=== WHAT TO DO ===
In the records below, tally each line that contains the word "complex" and give the total only.

[Stored dataset items]
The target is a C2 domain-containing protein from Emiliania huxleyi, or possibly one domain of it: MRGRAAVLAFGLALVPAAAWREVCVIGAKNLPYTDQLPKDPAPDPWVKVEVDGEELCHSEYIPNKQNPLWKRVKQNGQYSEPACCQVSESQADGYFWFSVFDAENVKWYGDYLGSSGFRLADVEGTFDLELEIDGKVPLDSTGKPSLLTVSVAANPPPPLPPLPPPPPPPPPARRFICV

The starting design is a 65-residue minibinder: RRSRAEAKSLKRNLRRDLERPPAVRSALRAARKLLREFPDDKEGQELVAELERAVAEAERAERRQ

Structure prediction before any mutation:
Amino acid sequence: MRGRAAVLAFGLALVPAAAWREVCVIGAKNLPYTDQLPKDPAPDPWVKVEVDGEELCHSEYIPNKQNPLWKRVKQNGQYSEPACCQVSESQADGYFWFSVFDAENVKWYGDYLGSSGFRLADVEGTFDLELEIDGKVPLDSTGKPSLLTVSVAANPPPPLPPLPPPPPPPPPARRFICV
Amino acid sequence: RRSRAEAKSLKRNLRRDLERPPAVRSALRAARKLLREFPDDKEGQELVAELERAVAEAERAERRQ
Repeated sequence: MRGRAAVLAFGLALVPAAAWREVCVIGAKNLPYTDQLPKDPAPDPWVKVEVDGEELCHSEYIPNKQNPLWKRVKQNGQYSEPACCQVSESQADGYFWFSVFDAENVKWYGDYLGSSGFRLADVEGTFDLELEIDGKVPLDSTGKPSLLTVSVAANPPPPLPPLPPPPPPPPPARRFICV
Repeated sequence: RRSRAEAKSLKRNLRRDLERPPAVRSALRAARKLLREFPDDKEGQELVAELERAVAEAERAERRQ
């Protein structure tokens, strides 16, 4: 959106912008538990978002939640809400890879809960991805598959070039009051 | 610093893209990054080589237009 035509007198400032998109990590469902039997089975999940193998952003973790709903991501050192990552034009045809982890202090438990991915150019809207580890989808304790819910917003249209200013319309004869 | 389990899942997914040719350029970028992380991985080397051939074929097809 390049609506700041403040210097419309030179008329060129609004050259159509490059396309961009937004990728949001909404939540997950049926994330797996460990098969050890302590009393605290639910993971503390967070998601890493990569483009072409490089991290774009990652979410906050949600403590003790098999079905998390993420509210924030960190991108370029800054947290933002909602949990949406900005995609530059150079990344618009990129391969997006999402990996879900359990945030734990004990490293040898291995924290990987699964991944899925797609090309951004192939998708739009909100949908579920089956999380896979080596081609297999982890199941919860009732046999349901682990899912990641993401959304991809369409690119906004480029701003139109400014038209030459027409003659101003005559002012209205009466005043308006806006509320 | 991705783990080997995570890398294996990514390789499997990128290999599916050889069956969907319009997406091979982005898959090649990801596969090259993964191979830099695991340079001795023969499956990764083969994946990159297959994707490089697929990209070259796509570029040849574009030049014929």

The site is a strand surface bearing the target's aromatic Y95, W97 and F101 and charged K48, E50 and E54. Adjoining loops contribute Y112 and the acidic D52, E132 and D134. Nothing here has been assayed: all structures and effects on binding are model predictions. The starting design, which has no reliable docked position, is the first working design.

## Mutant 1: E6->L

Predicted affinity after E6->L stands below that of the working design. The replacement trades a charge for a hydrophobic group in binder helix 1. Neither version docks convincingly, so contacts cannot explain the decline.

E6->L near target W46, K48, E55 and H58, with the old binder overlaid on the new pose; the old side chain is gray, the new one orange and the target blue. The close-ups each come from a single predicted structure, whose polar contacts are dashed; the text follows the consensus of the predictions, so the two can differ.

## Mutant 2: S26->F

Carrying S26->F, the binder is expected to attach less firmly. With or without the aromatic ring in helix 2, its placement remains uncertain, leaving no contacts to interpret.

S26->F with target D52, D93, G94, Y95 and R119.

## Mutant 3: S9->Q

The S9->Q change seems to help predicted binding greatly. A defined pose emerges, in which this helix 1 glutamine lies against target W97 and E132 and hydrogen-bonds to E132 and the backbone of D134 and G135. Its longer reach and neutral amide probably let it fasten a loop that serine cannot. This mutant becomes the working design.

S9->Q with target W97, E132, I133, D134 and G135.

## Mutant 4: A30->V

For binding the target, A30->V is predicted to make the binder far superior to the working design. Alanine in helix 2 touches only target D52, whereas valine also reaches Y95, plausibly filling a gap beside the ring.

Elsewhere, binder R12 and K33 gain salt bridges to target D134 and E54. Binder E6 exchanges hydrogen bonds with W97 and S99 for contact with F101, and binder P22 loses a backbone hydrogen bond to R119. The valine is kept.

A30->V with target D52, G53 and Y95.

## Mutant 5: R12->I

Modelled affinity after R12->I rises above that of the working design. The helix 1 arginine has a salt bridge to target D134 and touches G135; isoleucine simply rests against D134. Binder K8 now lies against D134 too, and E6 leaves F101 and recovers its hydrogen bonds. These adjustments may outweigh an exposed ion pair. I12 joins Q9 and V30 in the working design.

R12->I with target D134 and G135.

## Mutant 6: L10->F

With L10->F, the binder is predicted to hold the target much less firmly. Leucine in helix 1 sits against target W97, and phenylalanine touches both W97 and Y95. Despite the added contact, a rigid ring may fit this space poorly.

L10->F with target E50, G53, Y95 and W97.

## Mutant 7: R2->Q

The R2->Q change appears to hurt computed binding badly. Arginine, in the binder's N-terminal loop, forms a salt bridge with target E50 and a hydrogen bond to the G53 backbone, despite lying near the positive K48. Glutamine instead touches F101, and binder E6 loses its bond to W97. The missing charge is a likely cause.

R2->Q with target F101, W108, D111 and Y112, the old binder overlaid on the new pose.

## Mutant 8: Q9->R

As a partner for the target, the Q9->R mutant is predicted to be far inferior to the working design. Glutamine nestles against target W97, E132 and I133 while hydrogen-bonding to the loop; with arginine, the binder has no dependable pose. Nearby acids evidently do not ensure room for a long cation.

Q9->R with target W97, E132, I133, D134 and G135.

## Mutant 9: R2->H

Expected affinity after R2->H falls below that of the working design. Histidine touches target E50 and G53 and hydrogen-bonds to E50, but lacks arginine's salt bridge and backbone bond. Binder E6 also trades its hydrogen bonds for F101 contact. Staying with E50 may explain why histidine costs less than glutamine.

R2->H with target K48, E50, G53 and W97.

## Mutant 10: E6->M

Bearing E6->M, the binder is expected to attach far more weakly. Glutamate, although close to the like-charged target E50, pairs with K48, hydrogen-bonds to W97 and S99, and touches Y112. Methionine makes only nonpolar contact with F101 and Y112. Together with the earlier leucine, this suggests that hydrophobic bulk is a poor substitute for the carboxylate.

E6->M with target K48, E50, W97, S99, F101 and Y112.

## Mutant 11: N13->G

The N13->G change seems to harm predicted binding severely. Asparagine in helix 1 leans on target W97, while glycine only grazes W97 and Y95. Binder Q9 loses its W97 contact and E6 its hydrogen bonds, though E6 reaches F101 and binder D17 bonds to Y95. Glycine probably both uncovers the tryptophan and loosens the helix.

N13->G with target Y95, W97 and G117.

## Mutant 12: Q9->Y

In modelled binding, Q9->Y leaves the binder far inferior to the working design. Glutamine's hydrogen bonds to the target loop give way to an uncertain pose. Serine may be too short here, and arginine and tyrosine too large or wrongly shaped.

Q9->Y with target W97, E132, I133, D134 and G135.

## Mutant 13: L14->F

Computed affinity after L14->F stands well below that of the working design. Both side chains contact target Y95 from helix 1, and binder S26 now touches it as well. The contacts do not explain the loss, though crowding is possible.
==
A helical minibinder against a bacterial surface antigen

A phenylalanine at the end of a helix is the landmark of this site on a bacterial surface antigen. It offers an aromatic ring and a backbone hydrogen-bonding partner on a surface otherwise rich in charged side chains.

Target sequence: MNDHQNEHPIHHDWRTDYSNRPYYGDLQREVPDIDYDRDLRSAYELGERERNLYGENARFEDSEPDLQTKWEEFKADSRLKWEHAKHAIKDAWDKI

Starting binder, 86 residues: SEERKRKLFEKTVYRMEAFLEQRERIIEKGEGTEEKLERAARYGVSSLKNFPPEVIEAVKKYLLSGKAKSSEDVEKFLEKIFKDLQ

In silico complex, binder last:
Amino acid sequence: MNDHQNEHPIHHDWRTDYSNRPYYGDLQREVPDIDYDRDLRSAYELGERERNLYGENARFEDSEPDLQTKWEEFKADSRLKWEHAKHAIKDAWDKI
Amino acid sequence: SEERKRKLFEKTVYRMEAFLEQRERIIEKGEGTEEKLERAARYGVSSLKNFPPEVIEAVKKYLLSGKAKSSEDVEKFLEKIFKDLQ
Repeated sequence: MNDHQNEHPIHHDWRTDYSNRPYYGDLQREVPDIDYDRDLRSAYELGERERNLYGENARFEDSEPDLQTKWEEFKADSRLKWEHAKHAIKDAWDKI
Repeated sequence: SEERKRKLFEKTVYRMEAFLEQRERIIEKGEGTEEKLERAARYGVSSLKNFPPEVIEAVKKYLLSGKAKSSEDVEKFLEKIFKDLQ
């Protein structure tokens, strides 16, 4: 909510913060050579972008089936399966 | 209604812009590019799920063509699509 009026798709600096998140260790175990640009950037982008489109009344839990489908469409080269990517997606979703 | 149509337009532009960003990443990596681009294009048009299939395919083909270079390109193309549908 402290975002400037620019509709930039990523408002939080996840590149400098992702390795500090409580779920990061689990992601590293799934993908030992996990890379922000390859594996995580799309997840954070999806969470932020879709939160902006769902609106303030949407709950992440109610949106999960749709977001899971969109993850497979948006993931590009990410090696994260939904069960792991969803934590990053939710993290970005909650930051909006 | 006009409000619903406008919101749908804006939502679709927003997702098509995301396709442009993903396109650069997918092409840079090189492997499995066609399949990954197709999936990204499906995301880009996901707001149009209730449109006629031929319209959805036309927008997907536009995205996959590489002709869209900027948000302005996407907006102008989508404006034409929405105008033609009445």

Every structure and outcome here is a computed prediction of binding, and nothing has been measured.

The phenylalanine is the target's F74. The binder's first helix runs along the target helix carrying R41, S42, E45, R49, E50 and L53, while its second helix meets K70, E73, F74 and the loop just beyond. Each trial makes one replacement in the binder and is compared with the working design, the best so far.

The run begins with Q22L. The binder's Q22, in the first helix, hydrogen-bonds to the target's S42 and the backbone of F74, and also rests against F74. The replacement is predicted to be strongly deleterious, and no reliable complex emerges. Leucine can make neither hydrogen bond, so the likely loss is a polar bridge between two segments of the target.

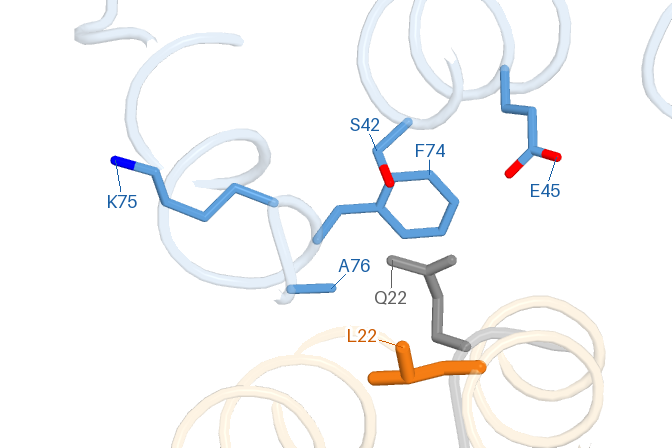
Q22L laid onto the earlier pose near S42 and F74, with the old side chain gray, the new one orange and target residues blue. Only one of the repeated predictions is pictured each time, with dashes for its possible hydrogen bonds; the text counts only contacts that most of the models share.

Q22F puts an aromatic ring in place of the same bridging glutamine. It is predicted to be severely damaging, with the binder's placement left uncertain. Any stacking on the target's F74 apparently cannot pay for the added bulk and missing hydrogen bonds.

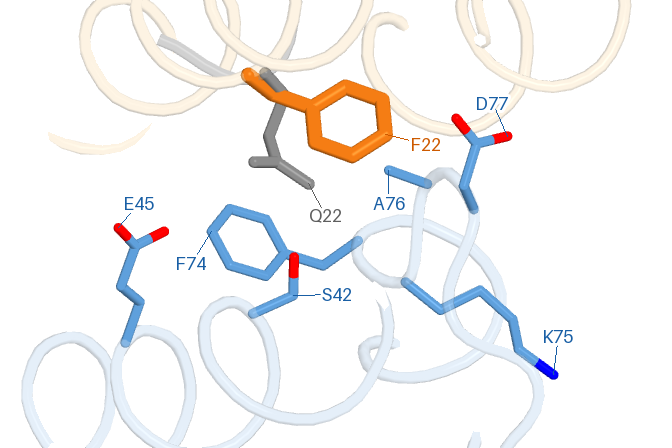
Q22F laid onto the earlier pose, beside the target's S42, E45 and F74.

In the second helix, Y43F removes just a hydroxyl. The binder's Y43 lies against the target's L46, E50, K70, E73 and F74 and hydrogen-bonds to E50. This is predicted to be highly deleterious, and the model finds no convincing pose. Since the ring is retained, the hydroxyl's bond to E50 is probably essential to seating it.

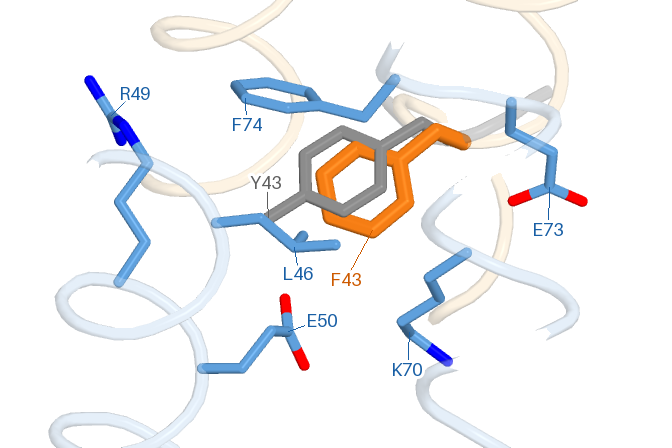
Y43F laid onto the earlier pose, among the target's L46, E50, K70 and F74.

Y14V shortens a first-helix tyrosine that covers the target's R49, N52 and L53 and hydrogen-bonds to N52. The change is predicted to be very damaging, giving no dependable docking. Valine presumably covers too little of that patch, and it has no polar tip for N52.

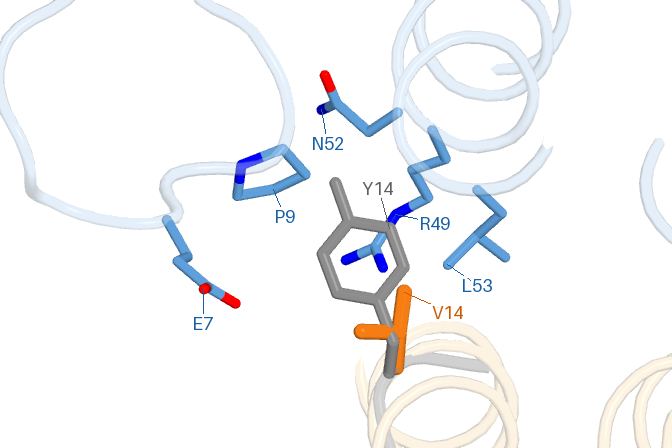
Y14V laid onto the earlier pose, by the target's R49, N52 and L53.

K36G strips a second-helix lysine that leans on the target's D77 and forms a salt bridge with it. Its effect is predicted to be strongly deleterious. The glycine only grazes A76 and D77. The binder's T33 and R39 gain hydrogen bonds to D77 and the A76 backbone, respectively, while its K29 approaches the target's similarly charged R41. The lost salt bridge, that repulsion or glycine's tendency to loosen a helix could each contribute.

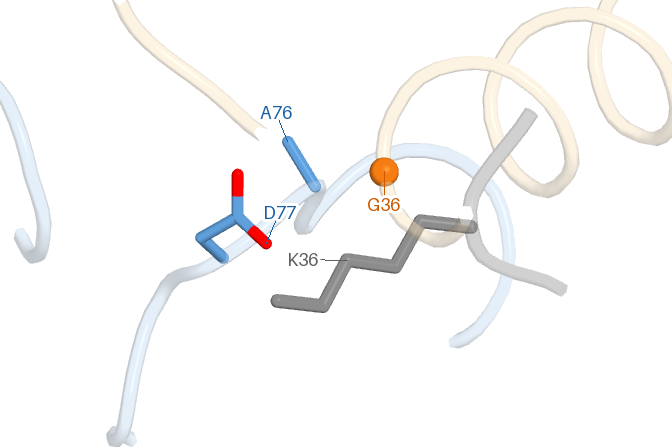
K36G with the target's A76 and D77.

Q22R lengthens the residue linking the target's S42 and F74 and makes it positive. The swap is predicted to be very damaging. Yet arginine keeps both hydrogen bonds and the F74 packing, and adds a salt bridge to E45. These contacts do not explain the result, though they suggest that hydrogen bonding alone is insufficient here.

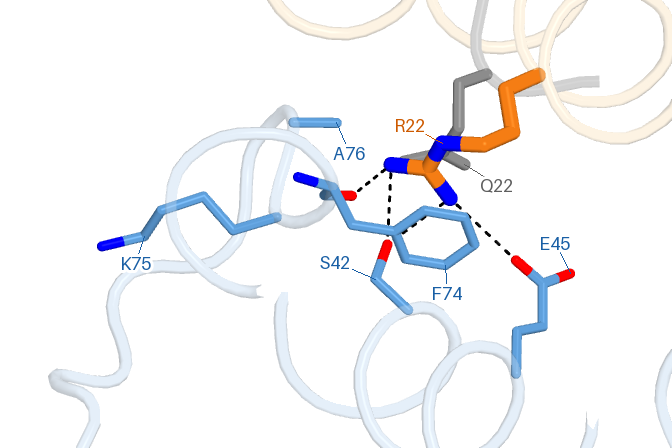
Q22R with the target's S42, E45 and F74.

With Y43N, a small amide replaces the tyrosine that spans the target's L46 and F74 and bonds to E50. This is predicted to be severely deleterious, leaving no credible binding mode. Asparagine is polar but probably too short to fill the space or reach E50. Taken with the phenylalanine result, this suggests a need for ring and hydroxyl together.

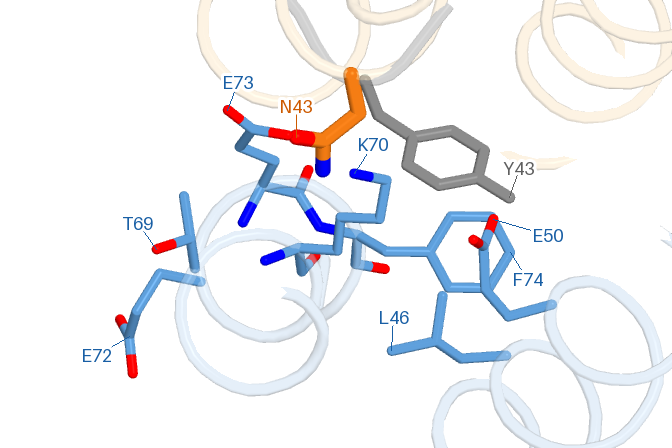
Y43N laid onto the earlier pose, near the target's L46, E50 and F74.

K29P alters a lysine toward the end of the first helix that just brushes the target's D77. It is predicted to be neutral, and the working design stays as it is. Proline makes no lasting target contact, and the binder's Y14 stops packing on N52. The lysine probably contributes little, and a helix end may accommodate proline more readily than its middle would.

=== TASK SOLUTION ===
2